TASK TO COMPLETE: Every record below, from first to last, should be copied exactly; leave the pictures out.

RAW DATA:
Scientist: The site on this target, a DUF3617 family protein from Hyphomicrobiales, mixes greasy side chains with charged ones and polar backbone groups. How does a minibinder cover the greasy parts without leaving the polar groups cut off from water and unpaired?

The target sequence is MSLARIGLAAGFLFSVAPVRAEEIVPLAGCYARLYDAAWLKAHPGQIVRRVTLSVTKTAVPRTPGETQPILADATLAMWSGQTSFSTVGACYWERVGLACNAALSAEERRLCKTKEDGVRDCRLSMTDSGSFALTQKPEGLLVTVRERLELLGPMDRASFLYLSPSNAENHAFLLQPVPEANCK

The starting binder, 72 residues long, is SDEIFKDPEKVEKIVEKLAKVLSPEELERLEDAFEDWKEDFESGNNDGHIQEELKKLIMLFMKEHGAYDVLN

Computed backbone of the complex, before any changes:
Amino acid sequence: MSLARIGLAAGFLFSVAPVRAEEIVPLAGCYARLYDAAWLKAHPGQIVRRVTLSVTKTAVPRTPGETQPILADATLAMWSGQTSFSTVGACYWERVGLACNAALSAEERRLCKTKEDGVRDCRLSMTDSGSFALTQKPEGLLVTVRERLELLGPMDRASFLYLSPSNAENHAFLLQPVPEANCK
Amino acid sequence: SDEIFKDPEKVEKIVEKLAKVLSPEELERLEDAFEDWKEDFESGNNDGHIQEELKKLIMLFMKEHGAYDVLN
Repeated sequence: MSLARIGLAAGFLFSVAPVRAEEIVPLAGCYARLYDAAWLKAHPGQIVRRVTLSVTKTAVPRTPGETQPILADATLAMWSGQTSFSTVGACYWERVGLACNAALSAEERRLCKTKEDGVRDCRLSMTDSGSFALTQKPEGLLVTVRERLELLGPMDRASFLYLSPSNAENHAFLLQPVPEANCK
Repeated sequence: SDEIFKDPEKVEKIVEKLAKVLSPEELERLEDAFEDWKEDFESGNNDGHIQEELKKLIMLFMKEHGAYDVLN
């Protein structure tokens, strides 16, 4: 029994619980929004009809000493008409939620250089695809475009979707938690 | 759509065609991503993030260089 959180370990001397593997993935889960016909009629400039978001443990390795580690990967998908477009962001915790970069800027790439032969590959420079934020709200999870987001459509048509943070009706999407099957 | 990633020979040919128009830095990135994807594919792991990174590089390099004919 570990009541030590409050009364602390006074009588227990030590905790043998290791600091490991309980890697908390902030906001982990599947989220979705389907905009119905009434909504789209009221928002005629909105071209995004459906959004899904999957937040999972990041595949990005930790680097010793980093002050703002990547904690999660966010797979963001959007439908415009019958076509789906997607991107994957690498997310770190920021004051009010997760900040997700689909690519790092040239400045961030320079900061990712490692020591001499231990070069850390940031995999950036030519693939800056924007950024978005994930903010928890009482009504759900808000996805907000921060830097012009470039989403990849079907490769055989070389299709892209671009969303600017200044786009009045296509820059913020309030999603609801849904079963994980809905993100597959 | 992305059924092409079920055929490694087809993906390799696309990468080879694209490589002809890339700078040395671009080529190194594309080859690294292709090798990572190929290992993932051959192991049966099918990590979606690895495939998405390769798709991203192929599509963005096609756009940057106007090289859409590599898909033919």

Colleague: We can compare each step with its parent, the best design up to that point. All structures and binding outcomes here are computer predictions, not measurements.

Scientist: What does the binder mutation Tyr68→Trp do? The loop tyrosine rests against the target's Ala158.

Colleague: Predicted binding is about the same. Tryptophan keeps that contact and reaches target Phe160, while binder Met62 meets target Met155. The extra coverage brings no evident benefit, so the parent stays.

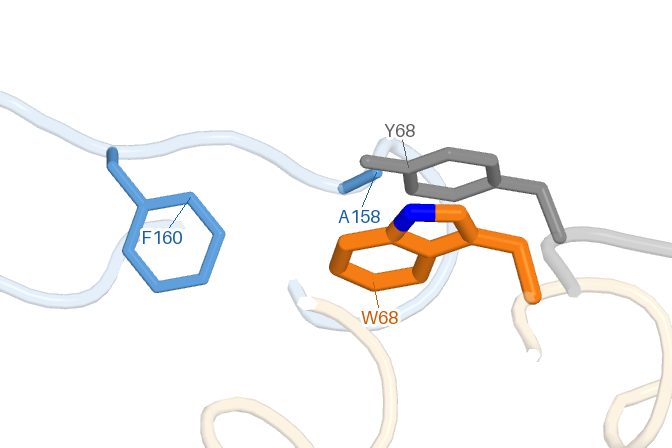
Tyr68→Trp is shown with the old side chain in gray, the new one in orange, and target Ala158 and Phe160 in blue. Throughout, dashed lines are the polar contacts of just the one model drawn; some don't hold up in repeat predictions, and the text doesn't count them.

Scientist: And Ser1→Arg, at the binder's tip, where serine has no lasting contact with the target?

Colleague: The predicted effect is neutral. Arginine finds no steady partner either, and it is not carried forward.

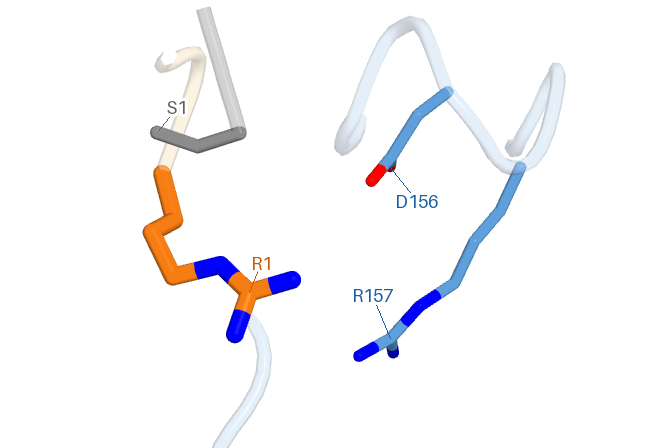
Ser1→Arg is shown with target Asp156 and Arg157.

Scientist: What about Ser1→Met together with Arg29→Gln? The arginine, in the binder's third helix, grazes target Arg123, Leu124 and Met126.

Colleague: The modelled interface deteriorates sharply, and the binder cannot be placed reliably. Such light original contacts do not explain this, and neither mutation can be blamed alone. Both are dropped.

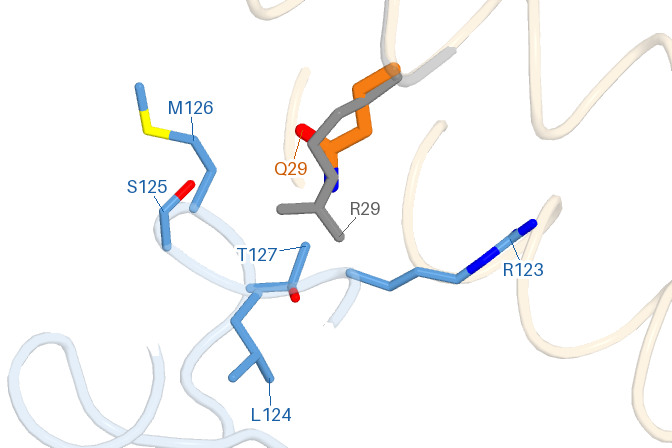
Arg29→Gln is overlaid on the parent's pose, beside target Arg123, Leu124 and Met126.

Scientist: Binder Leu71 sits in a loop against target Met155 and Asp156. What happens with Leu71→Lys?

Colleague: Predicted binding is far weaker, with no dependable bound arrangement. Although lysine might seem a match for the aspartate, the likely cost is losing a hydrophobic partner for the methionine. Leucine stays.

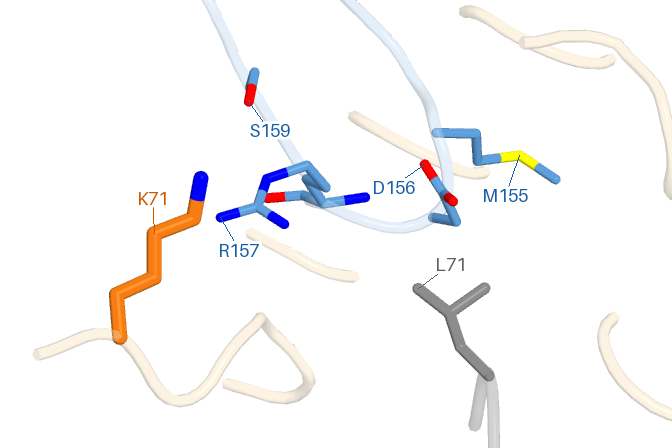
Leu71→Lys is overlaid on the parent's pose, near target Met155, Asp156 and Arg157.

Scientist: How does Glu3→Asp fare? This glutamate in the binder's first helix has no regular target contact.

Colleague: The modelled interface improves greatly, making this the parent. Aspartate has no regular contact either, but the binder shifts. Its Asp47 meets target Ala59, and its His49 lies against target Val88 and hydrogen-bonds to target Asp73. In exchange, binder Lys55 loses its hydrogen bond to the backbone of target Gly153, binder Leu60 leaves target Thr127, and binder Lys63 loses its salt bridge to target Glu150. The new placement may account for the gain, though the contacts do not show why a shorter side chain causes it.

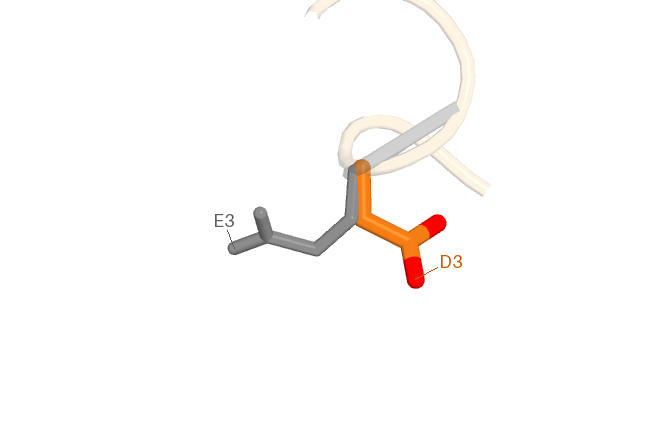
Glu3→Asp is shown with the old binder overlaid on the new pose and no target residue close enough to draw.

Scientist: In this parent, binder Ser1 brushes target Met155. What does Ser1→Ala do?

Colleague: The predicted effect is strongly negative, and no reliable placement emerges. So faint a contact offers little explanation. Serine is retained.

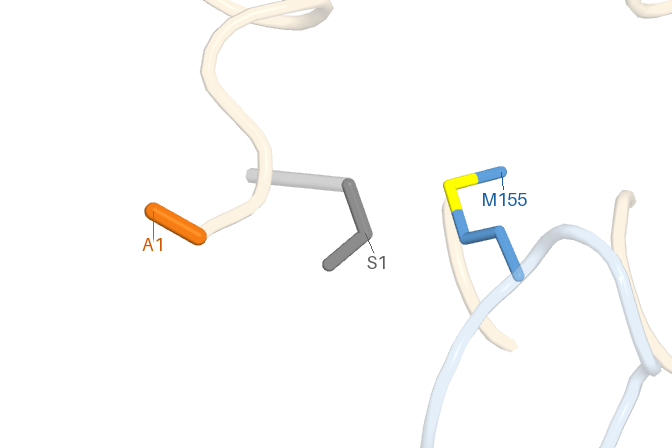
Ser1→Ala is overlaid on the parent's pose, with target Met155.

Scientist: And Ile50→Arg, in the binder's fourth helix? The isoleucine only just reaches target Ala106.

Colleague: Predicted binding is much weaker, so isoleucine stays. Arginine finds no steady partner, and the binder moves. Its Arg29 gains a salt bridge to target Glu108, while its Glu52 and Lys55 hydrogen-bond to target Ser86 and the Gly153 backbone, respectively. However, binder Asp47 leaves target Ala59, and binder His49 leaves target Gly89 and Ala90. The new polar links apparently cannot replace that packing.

OUTPUT FOR THIS TASK:
Scientist: The site on this target, a DUF3617 family protein from Hyphomicrobiales, mixes greasy side chains with charged ones and polar backbone groups. How does a minibinder cover the greasy parts without leaving the polar groups cut off from water and unpaired?

The target sequence is MSLARIGLAAGFLFSVAPVRAEEIVPLAGCYARLYDAAWLKAHPGQIVRRVTLSVTKTAVPRTPGETQPILADATLAMWSGQTSFSTVGACYWERVGLACNAALSAEERRLCKTKEDGVRDCRLSMTDSGSFALTQKPEGLLVTVRERLELLGPMDRASFLYLSPSNAENHAFLLQPVPEANCK

The starting binder, 72 residues long, is SDEIFKDPEKVEKIVEKLAKVLSPEELERLEDAFEDWKEDFESGNNDGHIQEELKKLIMLFMKEHGAYDVLN

Computed backbone of the complex, before any changes:
Amino acid sequence: MSLARIGLAAGFLFSVAPVRAEEIVPLAGCYARLYDAAWLKAHPGQIVRRVTLSVTKTAVPRTPGETQPILADATLAMWSGQTSFSTVGACYWERVGLACNAALSAEERRLCKTKEDGVRDCRLSMTDSGSFALTQKPEGLLVTVRERLELLGPMDRASFLYLSPSNAENHAFLLQPVPEANCK
Amino acid sequence: SDEIFKDPEKVEKIVEKLAKVLSPEELERLEDAFEDWKEDFESGNNDGHIQEELKKLIMLFMKEHGAYDVLN
Repeated sequence: MSLARIGLAAGFLFSVAPVRAEEIVPLAGCYARLYDAAWLKAHPGQIVRRVTLSVTKTAVPRTPGETQPILADATLAMWSGQTSFSTVGACYWERVGLACNAALSAEERRLCKTKEDGVRDCRLSMTDSGSFALTQKPEGLLVTVRERLELLGPMDRASFLYLSPSNAENHAFLLQPVPEANCK
Repeated sequence: SDEIFKDPEKVEKIVEKLAKVLSPEELERLEDAFEDWKEDFESGNNDGHIQEELKKLIMLFMKEHGAYDVLN
């Protein structure tokens, strides 16, 4: 029994619980929004009809000493008409939620250089695809475009979707938690 | 759509065609991503993030260089 959180370990001397593997993935889960016909009629400039978001443990390795580690990967998908477009962001915790970069800027790439032969590959420079934020709200999870987001459509048509943070009706999407099957 | 990633020979040919128009830095990135994807594919792991990174590089390099004919 570990009541030590409050009364602390006074009588227990030590905790043998290791600091490991309980890697908390902030906001982990599947989220979705389907905009119905009434909504789209009221928002005629909105071209995004459906959004899904999957937040999972990041595949990005930790680097010793980093002050703002990547904690999660966010797979963001959007439908415009019958076509789906997607991107994957690498997310770190920021004051009010997760900040997700689909690519790092040239400045961030320079900061990712490692020591001499231990070069850390940031995999950036030519693939800056924007950024978005994930903010928890009482009504759900808000996805907000921060830097012009470039989403990849079907490769055989070389299709892209671009969303600017200044786009009045296509820059913020309030999603609801849904079963994980809905993100597959 | 992305059924092409079920055929490694087809993906390799696309990468080879694209490589002809890339700078040395671009080529190194594309080859690294292709090798990572190929290992993932051959192991049966099918990590979606690895495939998405390769798709991203192929599509963005096609756009940057106007090289859409590599898909033919």

Colleague: We can compare each step with its parent, the best design up to that point. All structures and binding outcomes here are computer predictions, not measurements.

Scientist: What does the binder mutation Tyr68→Trp do? The loop tyrosine rests against the target's Ala158.

Colleague: Predicted binding is about the same. Tryptophan keeps that contact and reaches target Phe160, while binder Met62 meets target Met155. The extra coverage brings no evident benefit, so the parent stays.

Tyr68→Trp is shown with the old side chain in gray, the new one in orange, and target Ala158 and Phe160 in blue. Throughout, dashed lines are the polar contacts of just the one model drawn; some don't hold up in repeat predictions, and the text doesn't count them.

Scientist: And Ser1→Arg, at the binder's tip, where serine has no lasting contact with the target?

Colleague: The predicted effect is neutral. Arginine finds no steady partner either, and it is not carried forward.

Ser1→Arg is shown with target Asp156 and Arg157.

Scientist: What about Ser1→Met together with Arg29→Gln? The arginine, in the binder's third helix, grazes target Arg123, Leu124 and Met126.

Colleague: The modelled interface deteriorates sharply, and the binder cannot be placed reliably. Such light original contacts do not explain this, and neither mutation can be blamed alone. Both are dropped.

Arg29→Gln is overlaid on the parent's pose, beside target Arg123, Leu124 and Met126.

Scientist: Binder Leu71 sits in a loop against target Met155 and Asp156. What happens with Leu71→Lys?

Colleague: Predicted binding is far weaker, with no dependable bound arrangement. Although lysine might seem a match for the aspartate, the likely cost is losing a hydrophobic partner for the methionine. Leucine stays.

Leu71→Lys is overlaid on the parent's pose, near target Met155, Asp156 and Arg157.

Scientist: How does Glu3→Asp fare? This glutamate in the binder's first helix has no regular target contact.

Colleague: The modelled interface improves greatly, making this the parent. Aspartate has no regular contact either, but the binder shifts. Its Asp47 meets target Ala59, and its His49 lies against target Val88 and hydrogen-bonds to target Asp73. In exchange, binder Lys55 loses its hydrogen bond to the backbone of target Gly153, binder Leu60 leaves target Thr127, and binder Lys63 loses its salt bridge to target Glu150. The new placement may account for the gain, though the contacts do not show why a shorter side chain causes it.

Glu3→Asp is shown with the old binder overlaid on the new pose and no target residue close enough to draw.

Scientist: In this parent, binder Ser1 brushes target Met155. What does Ser1→Ala do?

Colleague: The predicted effect is strongly negative, and no reliable placement emerges. So faint a contact offers little explanation. Serine is retained.

Ser1→Ala is overlaid on the parent's pose, with target Met155.

Scientist: And Ile50→Arg, in the binder's fourth helix? The isoleucine only just reaches target Ala106.

Colleague: Predicted binding is much weaker, so isoleucine stays. Arginine finds no steady partner, and the binder moves. Its Arg29 gains a salt bridge to target Glu108, while its Glu52 and Lys55 hydrogen-bond to target Ser86 and the Gly153 backbone, respectively. However, binder Asp47 leaves target Ala59, and binder His49 leaves target Gly89 and Ala90. The new polar links apparently cannot replace that packing.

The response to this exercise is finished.